How long do you think the foreign investors will continue to pour in money into Indian equities?
Earnings will have to catch up for the markets to sustain at the current levels. Q4FY19 results will tell us more about the earnings cycle, which in turn, will determine the flows. Also, we have to be mindful of election results, crude oil prices and the overall global economic slowdown that may have its impact on the flows and markets.
What has been your investing strategy thus far in calendar year 2019 (CY19)?
We have been suggesting our long-term clients take the benefit of the volatility and invest in a staggered manner. We have been overweight on private banks, insurance in the financial space and digital services segment in information technology (IT) sector; neutral on public sector banks (PSBs) and consumer discretionary; and underweight on oil and gas, utility sectors.
How comfortable are you with the overall market valuation?
The Nifty50 is trading a historical price-to-earnings (P/E) of around 28 times and forward P/E of around 18 times one-year forward. In the current environment, we believe volatility will be high and would prefer a bottom-up approach rather than looking at the market as a whole. The mid-cap and small-cap indices have been beaten down from their peak and there is value in select mid-cap stocks, which cannot be ignored.
Have the banking stocks run ahead of the fundamentals?

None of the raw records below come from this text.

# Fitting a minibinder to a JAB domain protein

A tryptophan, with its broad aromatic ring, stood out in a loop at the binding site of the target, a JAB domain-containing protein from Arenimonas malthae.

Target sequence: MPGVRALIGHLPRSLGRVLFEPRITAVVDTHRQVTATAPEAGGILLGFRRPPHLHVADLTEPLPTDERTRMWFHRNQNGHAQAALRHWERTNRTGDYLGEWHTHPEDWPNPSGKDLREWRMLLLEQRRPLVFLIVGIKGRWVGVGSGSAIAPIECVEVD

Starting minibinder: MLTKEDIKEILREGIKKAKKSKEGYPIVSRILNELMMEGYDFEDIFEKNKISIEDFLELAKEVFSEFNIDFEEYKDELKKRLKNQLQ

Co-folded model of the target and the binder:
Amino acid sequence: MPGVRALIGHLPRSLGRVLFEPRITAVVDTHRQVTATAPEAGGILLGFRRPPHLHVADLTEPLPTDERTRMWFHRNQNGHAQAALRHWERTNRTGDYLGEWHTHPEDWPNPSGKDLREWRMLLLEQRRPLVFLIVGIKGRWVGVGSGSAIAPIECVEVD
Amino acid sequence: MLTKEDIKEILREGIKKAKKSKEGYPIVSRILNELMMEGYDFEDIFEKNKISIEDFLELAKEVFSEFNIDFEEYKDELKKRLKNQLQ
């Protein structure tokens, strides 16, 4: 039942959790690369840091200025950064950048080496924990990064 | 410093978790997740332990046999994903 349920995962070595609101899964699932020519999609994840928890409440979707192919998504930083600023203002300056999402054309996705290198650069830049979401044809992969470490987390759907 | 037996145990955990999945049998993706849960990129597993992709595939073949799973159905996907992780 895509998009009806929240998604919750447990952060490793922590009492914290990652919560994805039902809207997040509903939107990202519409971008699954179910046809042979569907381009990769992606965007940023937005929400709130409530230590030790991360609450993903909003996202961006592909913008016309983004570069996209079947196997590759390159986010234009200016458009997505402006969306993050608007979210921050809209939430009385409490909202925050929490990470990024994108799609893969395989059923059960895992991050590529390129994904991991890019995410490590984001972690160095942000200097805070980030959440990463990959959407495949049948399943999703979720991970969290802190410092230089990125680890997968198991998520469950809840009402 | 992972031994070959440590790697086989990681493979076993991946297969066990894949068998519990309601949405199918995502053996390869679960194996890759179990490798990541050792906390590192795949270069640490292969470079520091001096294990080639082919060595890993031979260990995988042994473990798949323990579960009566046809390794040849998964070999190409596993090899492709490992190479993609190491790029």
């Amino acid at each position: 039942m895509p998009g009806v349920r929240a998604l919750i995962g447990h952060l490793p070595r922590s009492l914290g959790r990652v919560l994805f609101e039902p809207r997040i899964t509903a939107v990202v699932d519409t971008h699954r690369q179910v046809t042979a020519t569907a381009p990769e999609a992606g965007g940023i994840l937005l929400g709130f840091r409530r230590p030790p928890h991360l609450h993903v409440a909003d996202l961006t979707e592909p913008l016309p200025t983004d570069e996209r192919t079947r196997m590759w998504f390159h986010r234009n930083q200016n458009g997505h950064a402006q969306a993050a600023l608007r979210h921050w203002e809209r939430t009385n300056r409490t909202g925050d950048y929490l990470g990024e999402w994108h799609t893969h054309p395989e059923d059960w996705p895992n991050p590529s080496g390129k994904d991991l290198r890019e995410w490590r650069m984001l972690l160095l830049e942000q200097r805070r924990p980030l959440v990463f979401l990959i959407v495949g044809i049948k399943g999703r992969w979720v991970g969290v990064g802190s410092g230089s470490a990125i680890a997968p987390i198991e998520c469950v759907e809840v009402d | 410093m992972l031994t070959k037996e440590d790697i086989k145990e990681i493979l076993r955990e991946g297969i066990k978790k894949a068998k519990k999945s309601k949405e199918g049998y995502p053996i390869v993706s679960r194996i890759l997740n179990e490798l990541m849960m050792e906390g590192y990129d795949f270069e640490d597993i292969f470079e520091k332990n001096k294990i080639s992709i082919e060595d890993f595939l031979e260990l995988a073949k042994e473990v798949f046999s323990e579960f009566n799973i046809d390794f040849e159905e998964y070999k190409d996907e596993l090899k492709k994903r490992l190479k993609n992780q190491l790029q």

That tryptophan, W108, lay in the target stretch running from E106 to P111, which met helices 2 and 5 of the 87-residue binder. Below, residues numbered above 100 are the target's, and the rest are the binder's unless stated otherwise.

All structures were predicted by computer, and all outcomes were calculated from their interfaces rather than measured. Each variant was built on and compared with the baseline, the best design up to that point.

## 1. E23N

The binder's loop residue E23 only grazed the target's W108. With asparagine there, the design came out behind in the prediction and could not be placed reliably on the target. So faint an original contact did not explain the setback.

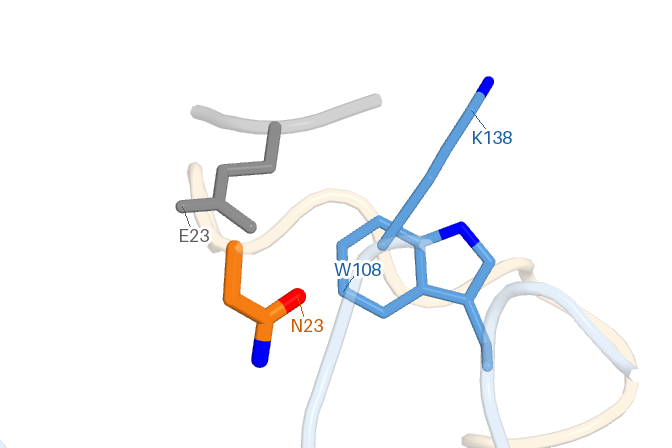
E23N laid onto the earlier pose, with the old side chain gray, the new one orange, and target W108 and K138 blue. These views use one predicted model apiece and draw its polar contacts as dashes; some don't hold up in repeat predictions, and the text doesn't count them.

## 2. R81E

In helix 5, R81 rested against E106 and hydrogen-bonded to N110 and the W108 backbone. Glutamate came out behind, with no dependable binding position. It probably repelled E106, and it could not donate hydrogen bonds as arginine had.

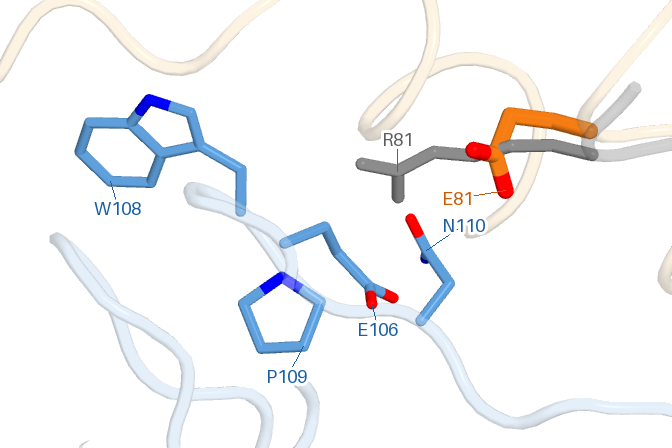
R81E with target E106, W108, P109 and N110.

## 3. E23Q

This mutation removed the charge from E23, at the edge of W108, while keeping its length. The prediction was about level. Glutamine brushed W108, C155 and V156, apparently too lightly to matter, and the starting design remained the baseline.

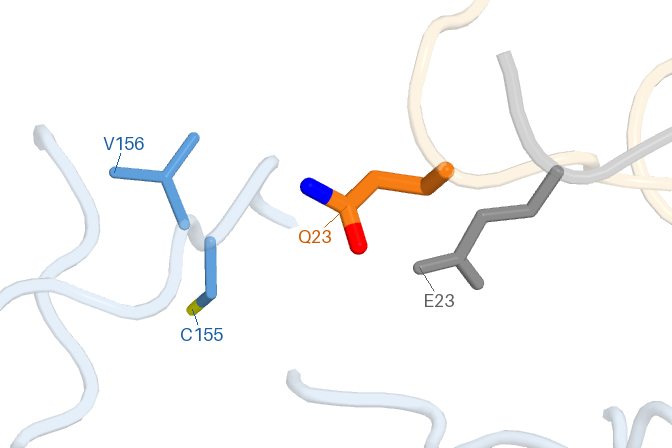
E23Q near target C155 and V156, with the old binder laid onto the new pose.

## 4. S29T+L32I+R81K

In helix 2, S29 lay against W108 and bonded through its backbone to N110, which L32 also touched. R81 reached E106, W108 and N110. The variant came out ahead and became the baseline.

We have been ‘overweight’ on private banks for quite some time now and have gone ‘neutral’ on PSU banks in January 2019. PSU banks selectively can do better since the government has infused funds and some banks have come out of the prompt corrective action (PCA). As far as valuations are concerned, a lot of money is chasing the few names in this sector that have shown resilience in bad times and delivered earnings. Hence, funds are flowing towards these names.
What’s your advice to investors given the developments?
Long-term investors in the equity segment can benefit from the volatility, while the short-term investors can play the momentum and exit at appropriate levels. The clarity, we believe, will come post-election results. Prior to that, earnings will guide the markets. We also have to be watchful about the monsoon, as the El Nino ghost is hovering around; though it is too early to confirm anything.